One myth is that annuities are exclusively for retirees. Fidelity emphasizes that deferred annuities can be valuable tax-deferred savings tools for those who have maximized contributions to retirement plans and IRAs.

Another misconception is the excessive cost of annuities. Fidelity notes that variable annuity fees vary widely, with some low-cost options under 50 basis points annually, though additional guarantees can increase these costs.

Fidelity also addresses the belief that annuities provide no pre-retirement income benefits. Certain annuity products can offer a future income stream, shielding retirement savings from market volatility.

Addressing Lifetime Income Myths

A common misunderstanding is that retirement accounts easily replace lifetime income. Fidelity clarifies that, beyond Social Security and pensions, annuities uniquely guarantee lifetime income, unmatched by other financial products.

The fear that insurers retain funds upon an annuity holder's death is another myth. Fidelity clarifies that most deferred annuities allow remaining values to pass to beneficiaries, and income annuities offer payout options extending to heirs.

Fidelity's Vice President Stefne Lynch advises checking an insurer’s financial strength via independent ratings before buying an annuity. This is crucial even though variable annuities often detail fees in contracts, while fixed annuities embed costs into interest or income rates.

Annuities for Market Downturn Protection

For those within a decade of retirement, Fidelity suggests annuities to guard against market downturns and ensure a steady income. Deferred income annuities offer guaranteed income, regardless of market conditions when payments start. Deferred annuities with lifetime withdrawal benefit riders provide income flexibility while preserving account value access.

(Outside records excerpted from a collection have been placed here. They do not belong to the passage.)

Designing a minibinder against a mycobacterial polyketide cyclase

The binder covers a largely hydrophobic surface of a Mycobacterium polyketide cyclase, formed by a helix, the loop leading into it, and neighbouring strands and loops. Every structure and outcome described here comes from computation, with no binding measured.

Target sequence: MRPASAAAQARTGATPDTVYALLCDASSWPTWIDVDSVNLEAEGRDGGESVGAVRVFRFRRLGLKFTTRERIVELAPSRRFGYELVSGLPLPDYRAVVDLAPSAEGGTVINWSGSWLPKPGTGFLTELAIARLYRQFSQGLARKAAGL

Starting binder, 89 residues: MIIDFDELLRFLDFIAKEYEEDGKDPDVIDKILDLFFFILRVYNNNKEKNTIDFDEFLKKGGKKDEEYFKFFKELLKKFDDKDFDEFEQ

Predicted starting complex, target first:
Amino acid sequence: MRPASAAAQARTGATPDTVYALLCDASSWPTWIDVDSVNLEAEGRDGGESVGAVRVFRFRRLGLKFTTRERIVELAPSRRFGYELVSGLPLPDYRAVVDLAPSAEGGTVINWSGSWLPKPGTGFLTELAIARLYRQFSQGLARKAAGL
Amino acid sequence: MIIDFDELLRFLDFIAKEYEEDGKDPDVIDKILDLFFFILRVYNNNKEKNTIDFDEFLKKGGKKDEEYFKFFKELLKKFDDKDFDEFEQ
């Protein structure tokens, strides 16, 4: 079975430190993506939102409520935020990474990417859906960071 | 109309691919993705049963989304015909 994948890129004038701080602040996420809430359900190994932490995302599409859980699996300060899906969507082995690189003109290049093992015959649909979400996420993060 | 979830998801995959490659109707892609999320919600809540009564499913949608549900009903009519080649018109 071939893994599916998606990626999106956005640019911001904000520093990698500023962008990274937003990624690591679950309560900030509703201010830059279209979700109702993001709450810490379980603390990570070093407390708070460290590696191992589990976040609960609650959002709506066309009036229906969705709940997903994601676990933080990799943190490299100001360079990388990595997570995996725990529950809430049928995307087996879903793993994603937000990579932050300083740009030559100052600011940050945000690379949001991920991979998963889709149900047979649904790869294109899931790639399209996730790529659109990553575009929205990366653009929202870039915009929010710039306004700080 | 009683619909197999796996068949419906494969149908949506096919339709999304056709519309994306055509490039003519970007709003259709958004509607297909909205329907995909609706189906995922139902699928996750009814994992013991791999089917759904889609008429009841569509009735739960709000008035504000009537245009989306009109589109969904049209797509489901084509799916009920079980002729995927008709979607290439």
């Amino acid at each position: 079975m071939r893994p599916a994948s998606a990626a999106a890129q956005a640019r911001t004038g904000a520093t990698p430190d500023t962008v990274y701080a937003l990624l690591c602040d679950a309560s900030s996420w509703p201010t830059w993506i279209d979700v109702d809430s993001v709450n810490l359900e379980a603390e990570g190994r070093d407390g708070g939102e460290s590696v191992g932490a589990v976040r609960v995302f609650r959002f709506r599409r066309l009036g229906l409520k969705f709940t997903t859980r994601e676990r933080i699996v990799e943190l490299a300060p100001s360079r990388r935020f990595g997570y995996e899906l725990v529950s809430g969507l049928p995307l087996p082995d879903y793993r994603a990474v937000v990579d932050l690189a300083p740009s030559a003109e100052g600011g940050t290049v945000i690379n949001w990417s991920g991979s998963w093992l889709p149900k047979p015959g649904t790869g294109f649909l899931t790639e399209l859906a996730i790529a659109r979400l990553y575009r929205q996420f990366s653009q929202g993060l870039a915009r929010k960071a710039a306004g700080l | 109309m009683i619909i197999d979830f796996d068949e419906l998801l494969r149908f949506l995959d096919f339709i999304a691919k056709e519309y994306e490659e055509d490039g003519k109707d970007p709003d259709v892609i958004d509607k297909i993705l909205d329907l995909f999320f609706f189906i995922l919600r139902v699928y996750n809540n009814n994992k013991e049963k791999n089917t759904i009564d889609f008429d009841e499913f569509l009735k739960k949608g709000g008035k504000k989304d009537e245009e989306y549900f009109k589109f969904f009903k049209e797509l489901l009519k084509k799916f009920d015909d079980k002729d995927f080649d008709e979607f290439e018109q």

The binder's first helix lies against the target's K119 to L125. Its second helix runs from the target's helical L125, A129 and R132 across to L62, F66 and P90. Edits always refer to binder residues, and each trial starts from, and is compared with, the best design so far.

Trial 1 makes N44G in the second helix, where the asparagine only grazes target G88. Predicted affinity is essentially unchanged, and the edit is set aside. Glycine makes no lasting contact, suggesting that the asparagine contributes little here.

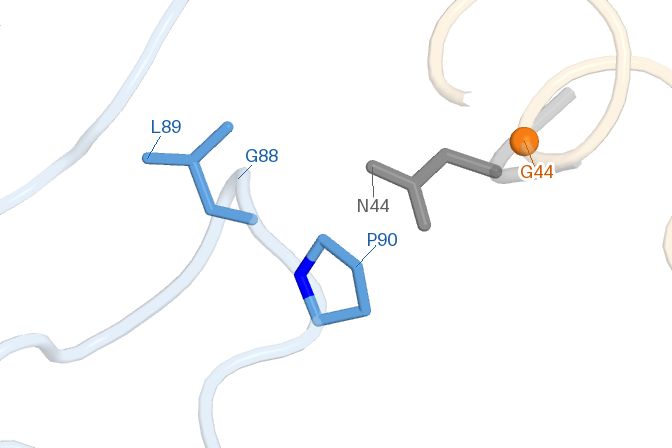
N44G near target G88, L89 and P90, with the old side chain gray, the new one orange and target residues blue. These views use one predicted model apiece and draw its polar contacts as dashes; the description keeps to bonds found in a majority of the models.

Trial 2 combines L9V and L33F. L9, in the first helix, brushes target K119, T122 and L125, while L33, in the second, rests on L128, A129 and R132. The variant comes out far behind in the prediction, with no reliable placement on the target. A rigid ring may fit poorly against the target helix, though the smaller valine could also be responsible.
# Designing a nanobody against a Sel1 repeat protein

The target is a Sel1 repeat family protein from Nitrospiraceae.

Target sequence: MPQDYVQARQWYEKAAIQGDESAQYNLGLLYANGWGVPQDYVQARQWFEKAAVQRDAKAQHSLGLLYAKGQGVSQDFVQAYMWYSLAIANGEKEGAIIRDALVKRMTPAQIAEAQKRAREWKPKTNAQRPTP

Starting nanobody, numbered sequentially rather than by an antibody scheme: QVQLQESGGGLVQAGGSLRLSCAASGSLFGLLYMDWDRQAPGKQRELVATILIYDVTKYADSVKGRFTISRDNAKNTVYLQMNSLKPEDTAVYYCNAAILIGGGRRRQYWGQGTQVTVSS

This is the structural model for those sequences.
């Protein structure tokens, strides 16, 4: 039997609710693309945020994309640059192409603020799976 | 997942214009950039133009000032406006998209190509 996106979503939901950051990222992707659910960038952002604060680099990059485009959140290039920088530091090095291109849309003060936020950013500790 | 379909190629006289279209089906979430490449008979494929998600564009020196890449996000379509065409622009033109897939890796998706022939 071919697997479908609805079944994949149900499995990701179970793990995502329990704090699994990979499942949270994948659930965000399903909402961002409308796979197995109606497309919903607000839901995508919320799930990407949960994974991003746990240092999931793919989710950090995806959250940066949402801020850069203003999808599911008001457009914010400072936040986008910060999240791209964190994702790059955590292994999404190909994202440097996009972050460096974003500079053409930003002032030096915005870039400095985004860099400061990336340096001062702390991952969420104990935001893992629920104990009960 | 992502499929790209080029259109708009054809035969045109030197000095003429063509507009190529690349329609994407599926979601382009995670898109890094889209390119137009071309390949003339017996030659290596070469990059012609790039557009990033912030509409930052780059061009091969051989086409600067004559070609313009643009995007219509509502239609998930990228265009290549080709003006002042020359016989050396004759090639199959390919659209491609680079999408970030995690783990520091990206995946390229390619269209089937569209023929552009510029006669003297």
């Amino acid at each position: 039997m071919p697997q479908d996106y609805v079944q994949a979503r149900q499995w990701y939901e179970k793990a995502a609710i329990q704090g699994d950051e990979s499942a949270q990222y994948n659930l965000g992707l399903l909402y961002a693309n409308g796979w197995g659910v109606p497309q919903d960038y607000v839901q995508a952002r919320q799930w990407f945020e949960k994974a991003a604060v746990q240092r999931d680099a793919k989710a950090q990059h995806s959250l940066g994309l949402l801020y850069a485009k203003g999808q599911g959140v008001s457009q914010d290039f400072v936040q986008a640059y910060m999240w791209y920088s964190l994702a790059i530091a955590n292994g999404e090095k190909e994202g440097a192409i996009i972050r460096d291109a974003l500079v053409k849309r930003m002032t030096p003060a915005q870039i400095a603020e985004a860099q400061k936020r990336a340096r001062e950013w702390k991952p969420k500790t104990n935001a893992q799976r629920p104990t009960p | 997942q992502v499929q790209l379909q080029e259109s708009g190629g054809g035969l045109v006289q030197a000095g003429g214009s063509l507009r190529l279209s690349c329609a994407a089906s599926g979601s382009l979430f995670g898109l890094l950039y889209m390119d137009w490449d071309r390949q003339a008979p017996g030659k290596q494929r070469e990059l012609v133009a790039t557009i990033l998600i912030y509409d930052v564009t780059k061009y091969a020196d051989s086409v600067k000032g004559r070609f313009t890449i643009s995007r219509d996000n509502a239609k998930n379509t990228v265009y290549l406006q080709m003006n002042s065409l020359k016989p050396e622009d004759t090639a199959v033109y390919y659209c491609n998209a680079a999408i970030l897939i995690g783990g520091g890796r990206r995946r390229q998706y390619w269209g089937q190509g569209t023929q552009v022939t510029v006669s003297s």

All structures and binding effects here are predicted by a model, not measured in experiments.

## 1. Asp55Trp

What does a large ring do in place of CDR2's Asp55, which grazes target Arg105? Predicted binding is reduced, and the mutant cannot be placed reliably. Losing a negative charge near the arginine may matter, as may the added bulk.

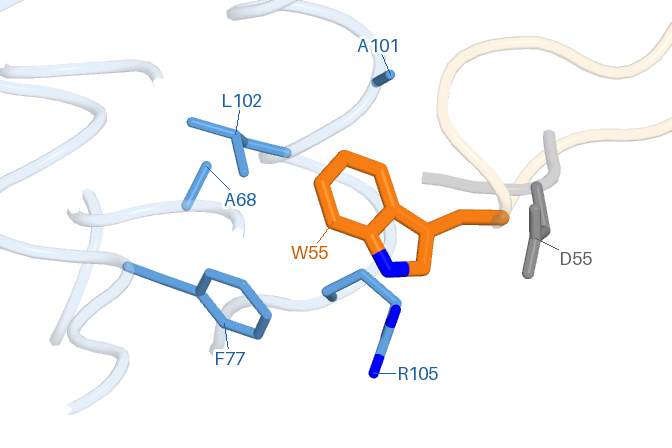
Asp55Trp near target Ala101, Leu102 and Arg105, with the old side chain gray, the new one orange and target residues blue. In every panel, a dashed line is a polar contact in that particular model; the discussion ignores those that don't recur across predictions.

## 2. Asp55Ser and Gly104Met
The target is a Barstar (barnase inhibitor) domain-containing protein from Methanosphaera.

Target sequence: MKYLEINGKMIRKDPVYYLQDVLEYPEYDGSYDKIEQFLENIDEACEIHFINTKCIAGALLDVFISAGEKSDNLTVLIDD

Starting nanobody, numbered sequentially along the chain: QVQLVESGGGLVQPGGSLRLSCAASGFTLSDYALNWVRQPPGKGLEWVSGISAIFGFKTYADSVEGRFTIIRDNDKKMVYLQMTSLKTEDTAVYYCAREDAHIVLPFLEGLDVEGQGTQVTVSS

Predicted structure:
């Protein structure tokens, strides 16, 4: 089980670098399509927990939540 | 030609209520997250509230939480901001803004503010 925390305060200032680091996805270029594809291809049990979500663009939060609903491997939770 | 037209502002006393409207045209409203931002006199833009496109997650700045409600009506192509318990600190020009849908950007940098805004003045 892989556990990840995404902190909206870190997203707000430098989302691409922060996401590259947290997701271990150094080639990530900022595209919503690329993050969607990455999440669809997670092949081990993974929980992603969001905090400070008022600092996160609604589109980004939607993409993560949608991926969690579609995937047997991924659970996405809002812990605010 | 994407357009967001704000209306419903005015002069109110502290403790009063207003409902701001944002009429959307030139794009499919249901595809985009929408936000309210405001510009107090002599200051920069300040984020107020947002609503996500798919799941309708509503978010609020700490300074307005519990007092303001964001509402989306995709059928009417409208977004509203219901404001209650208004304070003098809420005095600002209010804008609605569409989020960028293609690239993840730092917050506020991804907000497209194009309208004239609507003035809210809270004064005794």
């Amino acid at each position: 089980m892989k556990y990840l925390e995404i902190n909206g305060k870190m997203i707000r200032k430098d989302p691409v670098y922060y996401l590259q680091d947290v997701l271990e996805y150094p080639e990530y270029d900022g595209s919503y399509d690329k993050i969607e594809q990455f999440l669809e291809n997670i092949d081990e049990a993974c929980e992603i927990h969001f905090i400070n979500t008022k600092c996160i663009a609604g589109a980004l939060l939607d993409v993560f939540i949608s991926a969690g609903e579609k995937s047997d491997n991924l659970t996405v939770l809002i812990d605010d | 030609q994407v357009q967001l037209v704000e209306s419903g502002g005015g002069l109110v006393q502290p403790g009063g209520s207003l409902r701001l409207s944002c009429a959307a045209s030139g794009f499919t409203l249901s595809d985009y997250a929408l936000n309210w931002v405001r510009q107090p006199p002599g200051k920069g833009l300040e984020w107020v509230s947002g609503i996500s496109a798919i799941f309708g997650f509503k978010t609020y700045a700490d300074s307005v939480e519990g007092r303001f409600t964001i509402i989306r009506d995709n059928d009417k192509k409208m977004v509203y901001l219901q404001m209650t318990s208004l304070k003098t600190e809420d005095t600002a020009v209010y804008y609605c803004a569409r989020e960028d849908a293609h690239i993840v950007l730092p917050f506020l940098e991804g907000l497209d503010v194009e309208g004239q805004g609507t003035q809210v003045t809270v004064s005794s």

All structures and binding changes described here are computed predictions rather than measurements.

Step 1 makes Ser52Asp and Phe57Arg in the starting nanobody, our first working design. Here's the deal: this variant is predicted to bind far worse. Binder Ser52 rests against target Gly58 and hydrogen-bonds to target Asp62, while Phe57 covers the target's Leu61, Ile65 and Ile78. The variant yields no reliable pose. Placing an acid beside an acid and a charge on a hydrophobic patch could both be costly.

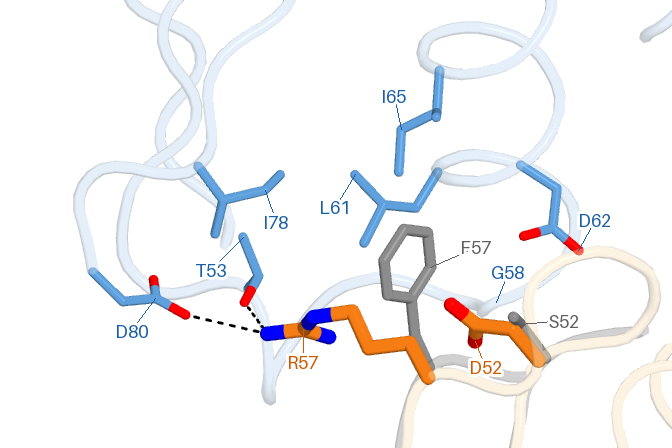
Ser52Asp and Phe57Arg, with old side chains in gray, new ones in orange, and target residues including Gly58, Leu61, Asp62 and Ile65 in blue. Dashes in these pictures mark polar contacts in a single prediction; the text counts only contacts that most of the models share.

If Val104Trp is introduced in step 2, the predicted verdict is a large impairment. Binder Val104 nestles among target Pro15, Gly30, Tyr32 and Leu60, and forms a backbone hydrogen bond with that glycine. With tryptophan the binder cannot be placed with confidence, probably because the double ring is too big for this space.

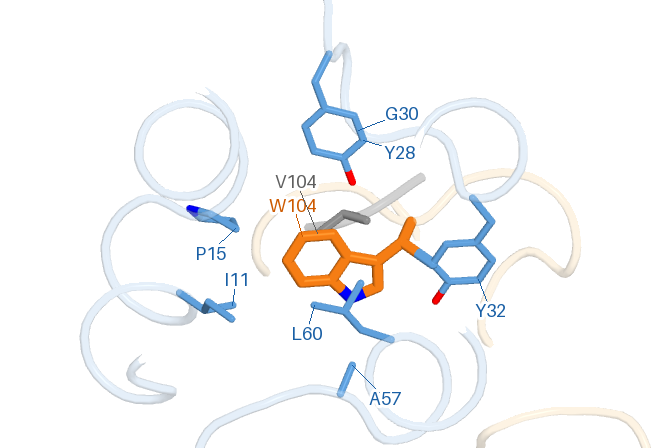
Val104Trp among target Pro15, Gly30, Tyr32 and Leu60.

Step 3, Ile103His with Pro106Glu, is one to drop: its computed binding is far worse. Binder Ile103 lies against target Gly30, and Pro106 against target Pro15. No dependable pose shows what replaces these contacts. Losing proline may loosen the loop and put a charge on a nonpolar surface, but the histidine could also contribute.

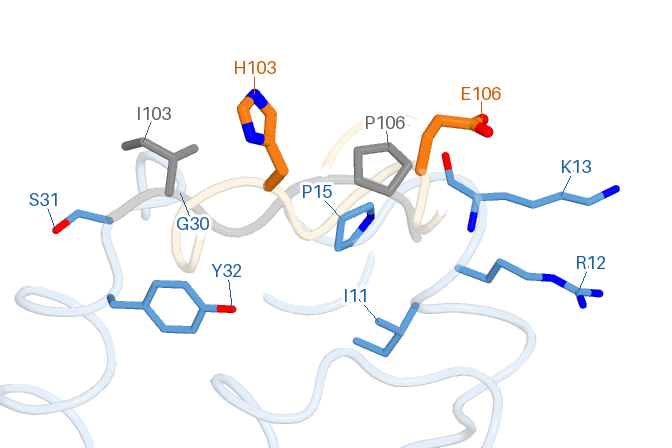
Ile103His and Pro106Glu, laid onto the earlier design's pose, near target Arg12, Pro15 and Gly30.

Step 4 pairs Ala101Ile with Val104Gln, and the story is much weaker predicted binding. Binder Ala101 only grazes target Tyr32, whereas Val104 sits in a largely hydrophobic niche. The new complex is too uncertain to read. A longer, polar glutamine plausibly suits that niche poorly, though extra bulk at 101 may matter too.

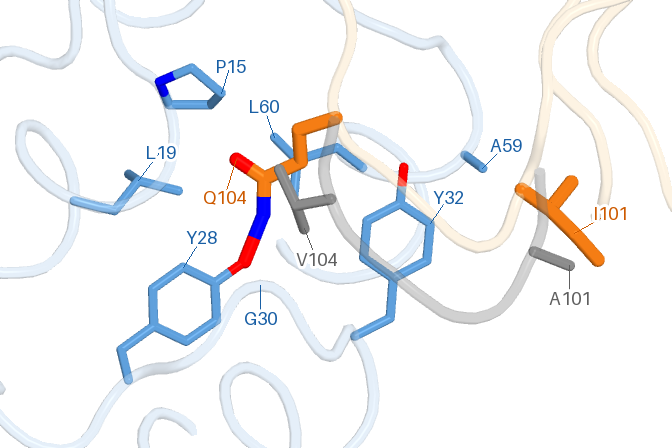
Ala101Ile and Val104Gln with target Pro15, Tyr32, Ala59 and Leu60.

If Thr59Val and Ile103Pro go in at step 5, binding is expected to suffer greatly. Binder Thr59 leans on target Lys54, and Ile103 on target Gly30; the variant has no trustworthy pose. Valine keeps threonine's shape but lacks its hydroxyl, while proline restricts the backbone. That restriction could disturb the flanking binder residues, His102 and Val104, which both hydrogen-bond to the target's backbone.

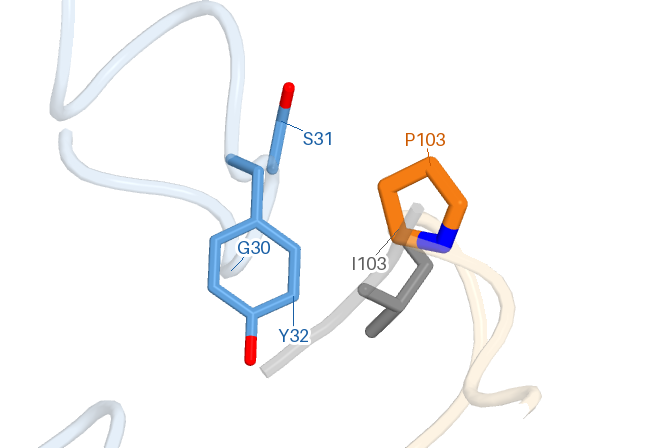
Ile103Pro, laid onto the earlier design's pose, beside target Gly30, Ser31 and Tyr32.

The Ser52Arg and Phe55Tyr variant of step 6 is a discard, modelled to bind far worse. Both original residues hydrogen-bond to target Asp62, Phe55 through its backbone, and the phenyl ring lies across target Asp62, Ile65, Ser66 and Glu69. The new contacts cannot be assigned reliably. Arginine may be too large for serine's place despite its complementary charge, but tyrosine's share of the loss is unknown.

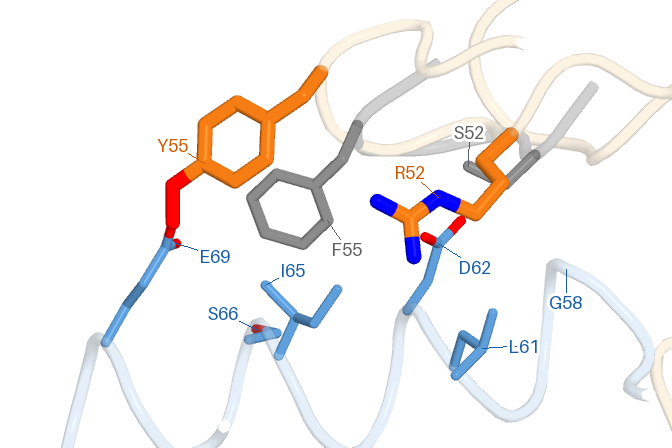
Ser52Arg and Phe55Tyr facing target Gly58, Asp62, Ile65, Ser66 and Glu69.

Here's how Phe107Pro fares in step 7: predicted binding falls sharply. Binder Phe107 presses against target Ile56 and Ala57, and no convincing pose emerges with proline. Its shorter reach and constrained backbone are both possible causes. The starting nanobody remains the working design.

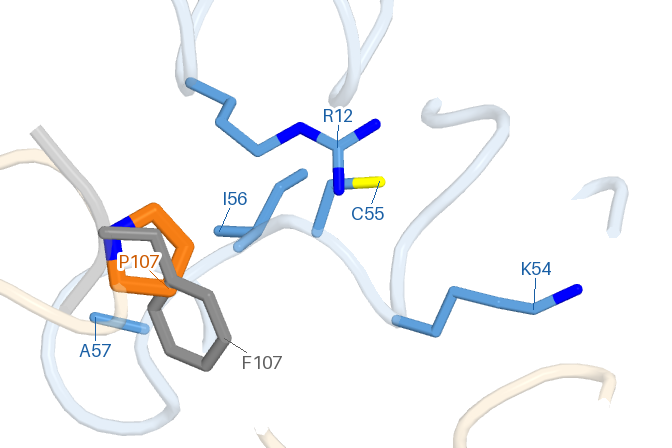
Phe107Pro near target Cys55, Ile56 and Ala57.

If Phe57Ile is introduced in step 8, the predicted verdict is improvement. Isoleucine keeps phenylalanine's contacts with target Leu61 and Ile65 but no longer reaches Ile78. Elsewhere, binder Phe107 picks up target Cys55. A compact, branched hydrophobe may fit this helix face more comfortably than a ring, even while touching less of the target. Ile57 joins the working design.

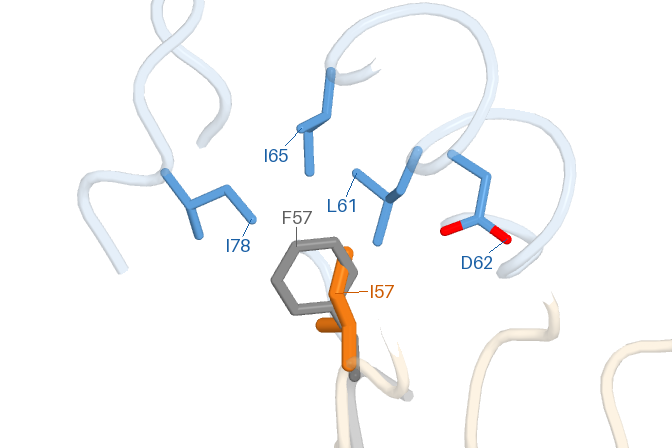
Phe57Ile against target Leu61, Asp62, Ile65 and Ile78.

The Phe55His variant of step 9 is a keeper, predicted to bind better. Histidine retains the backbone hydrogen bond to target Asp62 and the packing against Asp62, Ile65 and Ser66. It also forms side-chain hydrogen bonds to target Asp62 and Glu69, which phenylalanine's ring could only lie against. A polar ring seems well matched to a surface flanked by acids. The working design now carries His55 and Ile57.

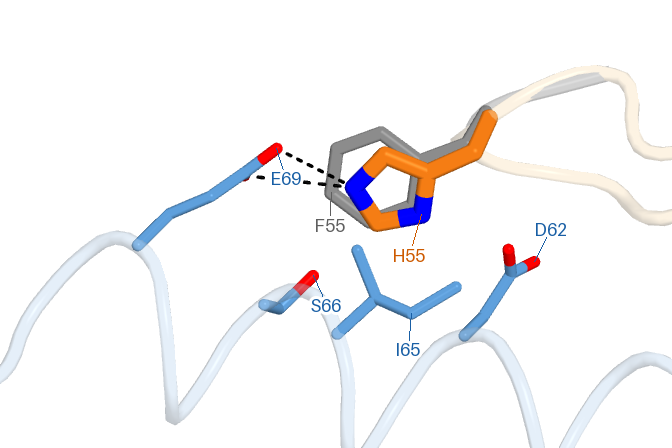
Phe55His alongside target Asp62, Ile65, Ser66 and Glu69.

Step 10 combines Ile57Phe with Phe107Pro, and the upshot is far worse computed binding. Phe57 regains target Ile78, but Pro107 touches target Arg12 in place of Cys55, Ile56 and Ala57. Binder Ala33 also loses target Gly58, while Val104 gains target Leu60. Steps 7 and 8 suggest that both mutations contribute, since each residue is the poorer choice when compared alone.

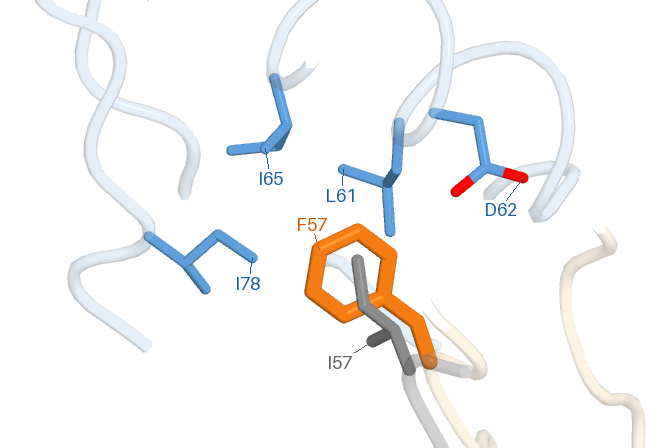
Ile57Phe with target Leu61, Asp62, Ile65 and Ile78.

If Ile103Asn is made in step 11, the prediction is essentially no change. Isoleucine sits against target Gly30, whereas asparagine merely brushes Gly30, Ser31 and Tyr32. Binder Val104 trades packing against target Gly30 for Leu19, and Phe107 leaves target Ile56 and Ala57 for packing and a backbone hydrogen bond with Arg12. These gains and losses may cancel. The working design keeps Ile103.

Certified financial planner Lee Baker suggests single-premium immediate annuities or deferred income annuities for low-cost certainty to those worried about outliving their income.

Fidelity's findings point to a growing trend among Americans favoring annuities for retirement income. Fixed indexed annuity sales reached $127.9 billion, and registered index-linked annuities grew 20% to $79.5 billion in 2025. This growth reflects an increasing demand for secure guarantees alongside traditional investments.

Both Fidelity and LIMRA recommend consulting financial professionals to assess individual needs and explore annuity options before making commitments.